EARLY LAST YEAR, just as the pandemic was starting, we were looking to buy a new home in an area where houses sold quickly—but we feared selling our existing home would be far slower. In addition, home prices in the new area were substantially higher.

We had no first mortgage on our existing house and no desire to take one out for the new home. Still, we wanted to strike quickly if we found the right place to buy, and that would mean coming up with cash at short notice. I began to consider which investments to sell. Problem is, selling would mean triggering taxes and potentially missing out on investment gains, so we wanted to limit the amount of investments we sold—which we did by borrowing the maximum possible on our HELOC, or home equity line of credit.

HELOCs can play a crucial role as part of a family’s emergency plan. But they can also be used to transfer equity from your current home to a new house. We had a 10-year line of credit as an emergency source of funds. We hadn’t tapped the HELOC during the first nine years we had it. But last year, it was the emergency cash we needed—even if we weren’t facing a true emergency.

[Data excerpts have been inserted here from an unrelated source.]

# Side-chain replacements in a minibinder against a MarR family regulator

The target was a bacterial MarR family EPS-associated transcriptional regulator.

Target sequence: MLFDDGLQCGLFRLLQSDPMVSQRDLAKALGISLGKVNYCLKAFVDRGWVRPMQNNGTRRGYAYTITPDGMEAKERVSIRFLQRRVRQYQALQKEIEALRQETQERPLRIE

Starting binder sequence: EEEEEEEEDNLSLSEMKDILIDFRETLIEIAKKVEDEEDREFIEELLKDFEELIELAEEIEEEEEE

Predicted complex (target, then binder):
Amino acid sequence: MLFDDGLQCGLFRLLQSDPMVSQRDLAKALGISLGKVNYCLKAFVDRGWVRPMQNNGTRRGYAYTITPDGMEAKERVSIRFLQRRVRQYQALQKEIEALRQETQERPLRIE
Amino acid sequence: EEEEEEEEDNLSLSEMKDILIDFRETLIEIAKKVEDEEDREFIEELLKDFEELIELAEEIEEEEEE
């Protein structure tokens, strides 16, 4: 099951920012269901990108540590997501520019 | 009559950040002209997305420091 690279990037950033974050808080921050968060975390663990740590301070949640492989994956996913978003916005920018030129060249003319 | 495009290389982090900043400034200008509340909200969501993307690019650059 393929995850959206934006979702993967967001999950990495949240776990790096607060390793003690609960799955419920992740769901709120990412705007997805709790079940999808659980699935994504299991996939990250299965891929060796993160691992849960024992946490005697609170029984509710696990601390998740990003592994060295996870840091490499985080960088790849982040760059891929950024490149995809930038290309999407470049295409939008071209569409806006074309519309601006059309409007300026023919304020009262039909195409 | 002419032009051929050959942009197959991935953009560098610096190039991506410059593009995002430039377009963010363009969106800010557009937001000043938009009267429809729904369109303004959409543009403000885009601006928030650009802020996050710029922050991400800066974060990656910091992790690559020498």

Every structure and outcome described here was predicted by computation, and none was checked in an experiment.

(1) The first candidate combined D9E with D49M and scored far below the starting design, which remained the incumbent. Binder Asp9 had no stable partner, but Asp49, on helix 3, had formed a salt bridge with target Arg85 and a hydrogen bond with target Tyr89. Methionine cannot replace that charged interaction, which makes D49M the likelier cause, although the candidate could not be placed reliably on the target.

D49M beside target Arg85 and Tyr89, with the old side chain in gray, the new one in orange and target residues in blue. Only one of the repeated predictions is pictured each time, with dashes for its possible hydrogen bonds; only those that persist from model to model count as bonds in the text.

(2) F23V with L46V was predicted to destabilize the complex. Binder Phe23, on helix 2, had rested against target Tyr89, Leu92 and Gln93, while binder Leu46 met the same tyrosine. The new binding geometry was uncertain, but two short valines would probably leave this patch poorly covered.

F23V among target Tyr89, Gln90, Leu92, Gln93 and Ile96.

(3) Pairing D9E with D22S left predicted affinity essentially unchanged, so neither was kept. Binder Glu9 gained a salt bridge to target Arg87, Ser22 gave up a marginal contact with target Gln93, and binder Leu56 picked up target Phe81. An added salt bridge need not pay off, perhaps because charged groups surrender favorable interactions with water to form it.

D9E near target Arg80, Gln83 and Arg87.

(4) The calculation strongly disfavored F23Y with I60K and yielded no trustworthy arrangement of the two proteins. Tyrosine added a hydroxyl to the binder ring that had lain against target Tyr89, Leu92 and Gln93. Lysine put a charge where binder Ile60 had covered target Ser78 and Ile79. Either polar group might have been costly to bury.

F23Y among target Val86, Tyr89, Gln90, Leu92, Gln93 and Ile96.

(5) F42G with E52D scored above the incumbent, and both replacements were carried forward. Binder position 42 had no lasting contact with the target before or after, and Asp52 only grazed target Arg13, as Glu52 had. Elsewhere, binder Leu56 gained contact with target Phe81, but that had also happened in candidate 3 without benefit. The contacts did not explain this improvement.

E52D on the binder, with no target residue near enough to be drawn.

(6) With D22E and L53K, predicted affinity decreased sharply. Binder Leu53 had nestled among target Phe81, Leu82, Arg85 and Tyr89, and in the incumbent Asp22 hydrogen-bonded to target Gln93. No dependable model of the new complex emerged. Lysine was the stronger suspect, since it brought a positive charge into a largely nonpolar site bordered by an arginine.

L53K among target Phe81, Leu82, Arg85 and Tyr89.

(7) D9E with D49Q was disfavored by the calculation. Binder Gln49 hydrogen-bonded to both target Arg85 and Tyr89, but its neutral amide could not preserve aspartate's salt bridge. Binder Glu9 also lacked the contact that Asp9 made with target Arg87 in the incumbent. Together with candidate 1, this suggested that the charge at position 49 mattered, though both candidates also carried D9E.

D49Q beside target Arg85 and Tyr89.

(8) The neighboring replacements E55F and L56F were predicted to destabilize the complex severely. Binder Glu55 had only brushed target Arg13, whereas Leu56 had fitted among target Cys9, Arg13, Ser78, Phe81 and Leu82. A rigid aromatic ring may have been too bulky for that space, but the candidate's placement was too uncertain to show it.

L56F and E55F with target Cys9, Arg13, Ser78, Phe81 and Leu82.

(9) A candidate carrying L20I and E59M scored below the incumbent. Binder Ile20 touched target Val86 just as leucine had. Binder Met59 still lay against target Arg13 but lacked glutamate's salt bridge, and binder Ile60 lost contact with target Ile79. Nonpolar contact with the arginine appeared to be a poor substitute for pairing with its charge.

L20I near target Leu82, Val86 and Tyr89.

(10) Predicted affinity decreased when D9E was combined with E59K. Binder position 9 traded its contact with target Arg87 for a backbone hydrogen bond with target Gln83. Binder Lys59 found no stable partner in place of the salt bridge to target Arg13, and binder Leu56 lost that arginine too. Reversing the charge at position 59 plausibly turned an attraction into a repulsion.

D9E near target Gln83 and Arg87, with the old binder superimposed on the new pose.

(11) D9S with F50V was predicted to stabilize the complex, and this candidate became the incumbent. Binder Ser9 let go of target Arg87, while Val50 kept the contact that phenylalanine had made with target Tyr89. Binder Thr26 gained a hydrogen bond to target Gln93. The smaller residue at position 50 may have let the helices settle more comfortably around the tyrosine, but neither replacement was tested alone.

By borrowing the full amount allowed by the credit line, we reduced the amount of investments we had to sell. It worked like a charm: We were able to buy the new house for cash. Our investments continued to grow, while we paid minimal interest on the borrowing. As soon as our old home sold, we repaid the loan.

Intrigued by our strategy? Make sure you apply for the HELOC while you still have a paycheck coming in—because you’re far more likely to be approved.